The National Transportation Safety Board said Friday that the U.S. Coast Guard has declared the loss of the Titan submersible to be a “major marine casualty” and the Coast Guard will lead the investigation.
The Coast Guard has not confirmed that it will take the lead.
The deep-sea investigations promise to be long and painstaking. How the overall investigation will proceed is complicated by the fact that the world of deep-sea exploration is not well-regulated.
A key part of any investigation is likely to be the Titan itself. The Titan was not registered as a U.S. vessel or with international agencies that regulate safety. And it wasn’t classified by a maritime industry group that sets standards on matters such as hull construction.
OceanGate CEO Stockton Rush, who was piloting the Titan when it imploded, had complained that regulations can stifle progress.
One question that seems at least partially resolved is when the implosion likely happened. After the Titan was reported missing, the Navy went back and analyzed its acoustic data and found an “anomaly” Sunday that was consistent with an implosion or explosion in the general vicinity of where the vessel was operating when communications were lost, said a senior U.S. Navy official.
The Navy passed on the information to the Coast Guard, which continued its search because the data was not considered definitive, according to the official, who spoke on condition of anonymity to discuss a sensitive acoustic detection system.

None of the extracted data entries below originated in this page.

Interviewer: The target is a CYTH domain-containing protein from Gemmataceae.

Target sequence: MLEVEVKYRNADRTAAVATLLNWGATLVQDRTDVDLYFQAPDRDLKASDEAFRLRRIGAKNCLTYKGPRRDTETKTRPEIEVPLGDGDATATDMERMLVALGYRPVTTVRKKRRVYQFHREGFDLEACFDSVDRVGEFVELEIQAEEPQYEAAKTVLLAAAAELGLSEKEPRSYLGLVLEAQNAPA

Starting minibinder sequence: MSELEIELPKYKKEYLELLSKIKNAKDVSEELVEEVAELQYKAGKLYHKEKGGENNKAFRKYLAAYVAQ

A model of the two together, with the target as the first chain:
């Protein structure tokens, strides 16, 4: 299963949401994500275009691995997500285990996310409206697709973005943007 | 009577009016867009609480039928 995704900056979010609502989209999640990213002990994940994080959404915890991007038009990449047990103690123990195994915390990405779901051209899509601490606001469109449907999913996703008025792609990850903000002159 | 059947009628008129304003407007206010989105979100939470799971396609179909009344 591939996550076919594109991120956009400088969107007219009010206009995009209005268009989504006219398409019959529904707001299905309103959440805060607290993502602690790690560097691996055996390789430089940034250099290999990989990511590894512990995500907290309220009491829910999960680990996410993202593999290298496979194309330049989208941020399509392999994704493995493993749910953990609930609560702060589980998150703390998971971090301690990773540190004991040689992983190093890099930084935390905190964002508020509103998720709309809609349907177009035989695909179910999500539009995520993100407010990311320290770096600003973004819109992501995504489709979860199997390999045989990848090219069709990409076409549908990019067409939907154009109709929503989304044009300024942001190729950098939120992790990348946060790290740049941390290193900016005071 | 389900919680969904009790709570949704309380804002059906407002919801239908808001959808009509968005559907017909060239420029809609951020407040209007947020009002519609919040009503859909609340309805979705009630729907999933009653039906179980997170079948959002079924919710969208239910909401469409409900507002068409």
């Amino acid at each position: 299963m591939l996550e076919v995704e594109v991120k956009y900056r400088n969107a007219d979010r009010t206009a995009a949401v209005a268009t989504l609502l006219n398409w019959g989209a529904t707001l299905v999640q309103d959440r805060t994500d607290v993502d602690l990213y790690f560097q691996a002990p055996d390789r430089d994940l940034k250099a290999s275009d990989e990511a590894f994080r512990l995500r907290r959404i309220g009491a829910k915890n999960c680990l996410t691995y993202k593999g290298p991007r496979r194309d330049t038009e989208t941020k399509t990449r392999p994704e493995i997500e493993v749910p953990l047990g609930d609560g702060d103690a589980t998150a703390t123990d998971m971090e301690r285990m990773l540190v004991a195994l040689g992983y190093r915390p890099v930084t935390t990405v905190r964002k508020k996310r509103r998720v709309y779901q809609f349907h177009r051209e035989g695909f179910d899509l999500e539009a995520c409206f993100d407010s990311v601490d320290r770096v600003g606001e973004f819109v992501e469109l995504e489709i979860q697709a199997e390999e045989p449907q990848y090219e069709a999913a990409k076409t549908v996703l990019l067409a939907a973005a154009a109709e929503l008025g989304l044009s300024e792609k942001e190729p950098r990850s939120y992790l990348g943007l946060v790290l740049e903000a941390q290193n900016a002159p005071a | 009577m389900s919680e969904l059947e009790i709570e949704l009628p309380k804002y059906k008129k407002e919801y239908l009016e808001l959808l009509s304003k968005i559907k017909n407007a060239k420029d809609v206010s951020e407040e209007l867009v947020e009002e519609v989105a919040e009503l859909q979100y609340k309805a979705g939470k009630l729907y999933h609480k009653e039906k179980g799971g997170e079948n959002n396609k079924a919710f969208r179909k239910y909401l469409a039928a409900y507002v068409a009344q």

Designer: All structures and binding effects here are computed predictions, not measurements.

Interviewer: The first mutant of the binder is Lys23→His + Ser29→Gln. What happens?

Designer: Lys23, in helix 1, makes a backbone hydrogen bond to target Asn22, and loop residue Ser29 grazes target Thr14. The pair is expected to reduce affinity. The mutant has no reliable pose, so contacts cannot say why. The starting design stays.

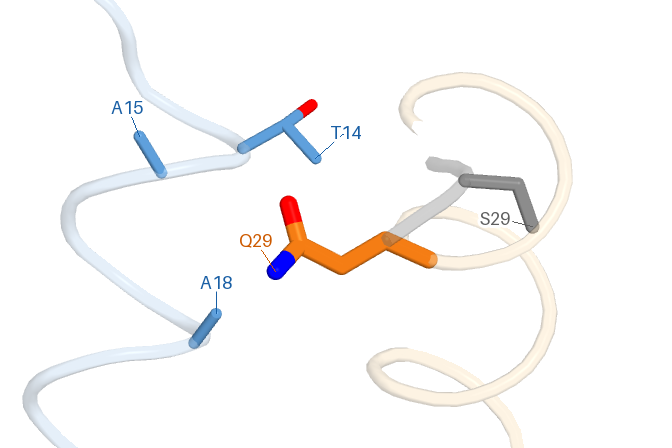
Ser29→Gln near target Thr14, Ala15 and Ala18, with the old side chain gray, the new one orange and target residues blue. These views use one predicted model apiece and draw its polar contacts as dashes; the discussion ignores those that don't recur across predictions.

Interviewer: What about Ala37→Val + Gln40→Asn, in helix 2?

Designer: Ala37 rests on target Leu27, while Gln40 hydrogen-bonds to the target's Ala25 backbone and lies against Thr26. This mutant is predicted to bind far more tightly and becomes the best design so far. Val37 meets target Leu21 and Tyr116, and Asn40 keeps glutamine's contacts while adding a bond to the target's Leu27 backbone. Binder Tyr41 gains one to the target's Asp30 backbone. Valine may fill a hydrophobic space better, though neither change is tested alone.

The Titan launched at 8 a.m. that day and was reported overdue that afternoon about 435 miles (700 kilometers) south of St. John’s, Newfoundland. Rescuers rushed ships, planes and other equipment to the area.
Any sliver of hope that remained for finding the crew alive was wiped away early Thursday, when the Coast Guard announced that debris had been found near the Titanic.
Killed in the implosion were Rush, two members of a prominent Pakistani family, Shahzada Dawood and his son Suleman Dawood; British adventurer Hamish Harding; and Titanic expert Paul-Henri Nargeolet.
Questions about the submersible’s safety were raised by both by a former company employee and former passengers.